Accidental masters of the globe

by Michael West | Oct 29, 2011 | Business

Illustration: michaelmucci.com

We have the first major scientific work on the architecture of global power, and not before time. You can check it out on the New Scientist website. A study by three complex systems theory scientists in Zurich has found that a group of powerful corporations really does control the world.

Those with a taste for the more exotic conspiracy theories on global domination may rue the results: the physicists found the super-entity of 147 companies which controlled almost 40 per cent of all transnational corporations did not entertain an intention to rule the world.

It was just corporations strutting their stuff, being amoral, not immoral. ”The Occupy Wall Street claim, that 1 per cent of people have most of the wealth, reflects a logical phase of the self-organising economy,” one of the scientists said.

The Zurich team studied a database of 37 million companies and investors around the world and selected all 43,060 transnational companies (TNCs) and the ownership structures which linked them.

As you might imagine, working out whether big passive investors such as fund managers exercised control was scientifically perplexing.

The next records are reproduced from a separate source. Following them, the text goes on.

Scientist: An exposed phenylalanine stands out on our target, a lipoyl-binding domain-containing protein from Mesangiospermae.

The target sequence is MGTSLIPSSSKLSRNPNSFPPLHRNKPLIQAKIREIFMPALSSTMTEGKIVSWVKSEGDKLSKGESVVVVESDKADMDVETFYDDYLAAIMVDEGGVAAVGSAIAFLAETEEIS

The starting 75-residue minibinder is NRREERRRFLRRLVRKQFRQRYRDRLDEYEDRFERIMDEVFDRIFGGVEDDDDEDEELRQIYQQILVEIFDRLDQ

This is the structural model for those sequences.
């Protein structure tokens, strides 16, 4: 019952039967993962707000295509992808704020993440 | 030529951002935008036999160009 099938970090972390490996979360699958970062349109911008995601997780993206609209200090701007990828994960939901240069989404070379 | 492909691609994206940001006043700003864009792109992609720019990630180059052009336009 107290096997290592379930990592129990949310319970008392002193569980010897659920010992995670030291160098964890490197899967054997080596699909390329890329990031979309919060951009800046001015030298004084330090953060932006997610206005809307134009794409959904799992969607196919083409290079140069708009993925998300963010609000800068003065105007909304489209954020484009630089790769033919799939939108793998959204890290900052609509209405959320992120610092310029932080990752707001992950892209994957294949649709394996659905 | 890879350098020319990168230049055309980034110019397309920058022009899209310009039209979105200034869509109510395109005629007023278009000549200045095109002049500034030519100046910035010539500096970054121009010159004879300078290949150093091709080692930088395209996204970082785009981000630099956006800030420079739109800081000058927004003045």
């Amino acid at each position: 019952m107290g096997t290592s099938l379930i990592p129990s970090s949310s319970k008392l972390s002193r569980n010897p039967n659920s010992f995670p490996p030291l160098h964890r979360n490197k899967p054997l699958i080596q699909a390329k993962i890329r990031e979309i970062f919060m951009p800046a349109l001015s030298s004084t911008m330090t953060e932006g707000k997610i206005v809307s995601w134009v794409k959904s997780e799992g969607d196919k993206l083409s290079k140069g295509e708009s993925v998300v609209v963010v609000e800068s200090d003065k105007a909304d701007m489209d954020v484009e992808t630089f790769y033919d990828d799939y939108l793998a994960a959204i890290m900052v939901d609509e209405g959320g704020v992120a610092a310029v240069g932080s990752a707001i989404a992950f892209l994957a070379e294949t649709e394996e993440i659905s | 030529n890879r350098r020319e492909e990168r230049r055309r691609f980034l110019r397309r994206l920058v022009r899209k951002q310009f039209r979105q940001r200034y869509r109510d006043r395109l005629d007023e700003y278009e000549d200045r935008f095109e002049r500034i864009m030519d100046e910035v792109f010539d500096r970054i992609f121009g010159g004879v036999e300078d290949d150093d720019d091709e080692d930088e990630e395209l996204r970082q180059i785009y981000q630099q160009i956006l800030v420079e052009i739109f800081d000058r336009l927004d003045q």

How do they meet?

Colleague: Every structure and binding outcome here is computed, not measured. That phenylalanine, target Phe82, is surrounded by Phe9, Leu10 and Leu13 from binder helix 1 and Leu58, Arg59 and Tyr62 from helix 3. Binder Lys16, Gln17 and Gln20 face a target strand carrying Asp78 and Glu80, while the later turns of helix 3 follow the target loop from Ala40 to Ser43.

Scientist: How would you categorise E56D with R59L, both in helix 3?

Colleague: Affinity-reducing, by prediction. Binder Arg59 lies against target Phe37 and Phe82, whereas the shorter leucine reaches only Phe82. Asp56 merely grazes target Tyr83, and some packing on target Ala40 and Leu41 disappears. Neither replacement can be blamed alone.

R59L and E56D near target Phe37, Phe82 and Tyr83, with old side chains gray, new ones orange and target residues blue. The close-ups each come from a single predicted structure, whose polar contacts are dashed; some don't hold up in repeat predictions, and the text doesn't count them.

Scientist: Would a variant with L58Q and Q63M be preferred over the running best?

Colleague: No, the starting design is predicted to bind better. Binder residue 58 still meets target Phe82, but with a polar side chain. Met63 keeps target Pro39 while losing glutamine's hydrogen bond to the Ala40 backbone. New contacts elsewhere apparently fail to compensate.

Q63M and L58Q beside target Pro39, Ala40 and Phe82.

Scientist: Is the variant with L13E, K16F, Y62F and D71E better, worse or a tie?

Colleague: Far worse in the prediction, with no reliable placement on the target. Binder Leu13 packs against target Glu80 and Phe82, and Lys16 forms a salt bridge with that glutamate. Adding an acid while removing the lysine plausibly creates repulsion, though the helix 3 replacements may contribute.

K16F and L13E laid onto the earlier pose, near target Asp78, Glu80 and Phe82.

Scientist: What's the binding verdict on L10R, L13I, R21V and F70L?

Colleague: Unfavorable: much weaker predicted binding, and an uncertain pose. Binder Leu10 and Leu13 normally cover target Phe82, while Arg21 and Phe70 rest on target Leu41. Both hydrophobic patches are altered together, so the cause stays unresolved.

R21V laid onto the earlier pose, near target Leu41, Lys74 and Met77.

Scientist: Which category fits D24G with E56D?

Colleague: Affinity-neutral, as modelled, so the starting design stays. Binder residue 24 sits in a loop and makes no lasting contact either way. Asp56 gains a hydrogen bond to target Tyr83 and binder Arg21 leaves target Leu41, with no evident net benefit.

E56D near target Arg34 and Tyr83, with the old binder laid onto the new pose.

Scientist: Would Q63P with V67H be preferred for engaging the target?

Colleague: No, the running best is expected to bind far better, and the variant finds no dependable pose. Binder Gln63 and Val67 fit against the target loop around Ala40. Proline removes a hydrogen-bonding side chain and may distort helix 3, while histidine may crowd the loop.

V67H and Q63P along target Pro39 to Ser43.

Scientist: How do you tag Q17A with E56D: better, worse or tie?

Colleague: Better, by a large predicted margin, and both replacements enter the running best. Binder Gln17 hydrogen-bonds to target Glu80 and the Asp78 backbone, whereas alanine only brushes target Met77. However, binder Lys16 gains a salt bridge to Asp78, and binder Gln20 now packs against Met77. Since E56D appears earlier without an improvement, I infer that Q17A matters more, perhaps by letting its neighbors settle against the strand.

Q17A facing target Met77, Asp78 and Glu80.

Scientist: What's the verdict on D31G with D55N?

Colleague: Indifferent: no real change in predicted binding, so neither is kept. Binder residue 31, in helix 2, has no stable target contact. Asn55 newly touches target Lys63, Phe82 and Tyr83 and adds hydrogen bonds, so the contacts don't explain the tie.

When it comes to remuneration, they seem to vote with the powers that be!

From the group of TNCs, the physicists modelled operating revenues and shareholdings to map the structure of economic power.

The usual suspects, such as Wall Street banks, were at the top of the “super-core”. Banks proliferated throughout – there was only one manufacturer – and, despite the size and profitability of Australia’s banks, none was in the top tier of global domination.

If broker reports are correct though, and ANZ boss Mike Smith is preying on Macquarie Group, we may have a contender for global hegemony. Don’t bet on this one; Smith might be desirous of Asian expansion, but surely not that much.

Loath to dampen the euphoria of the European bailout – but it would be remiss to ignore the “heroin injecting room” perspective on this deal.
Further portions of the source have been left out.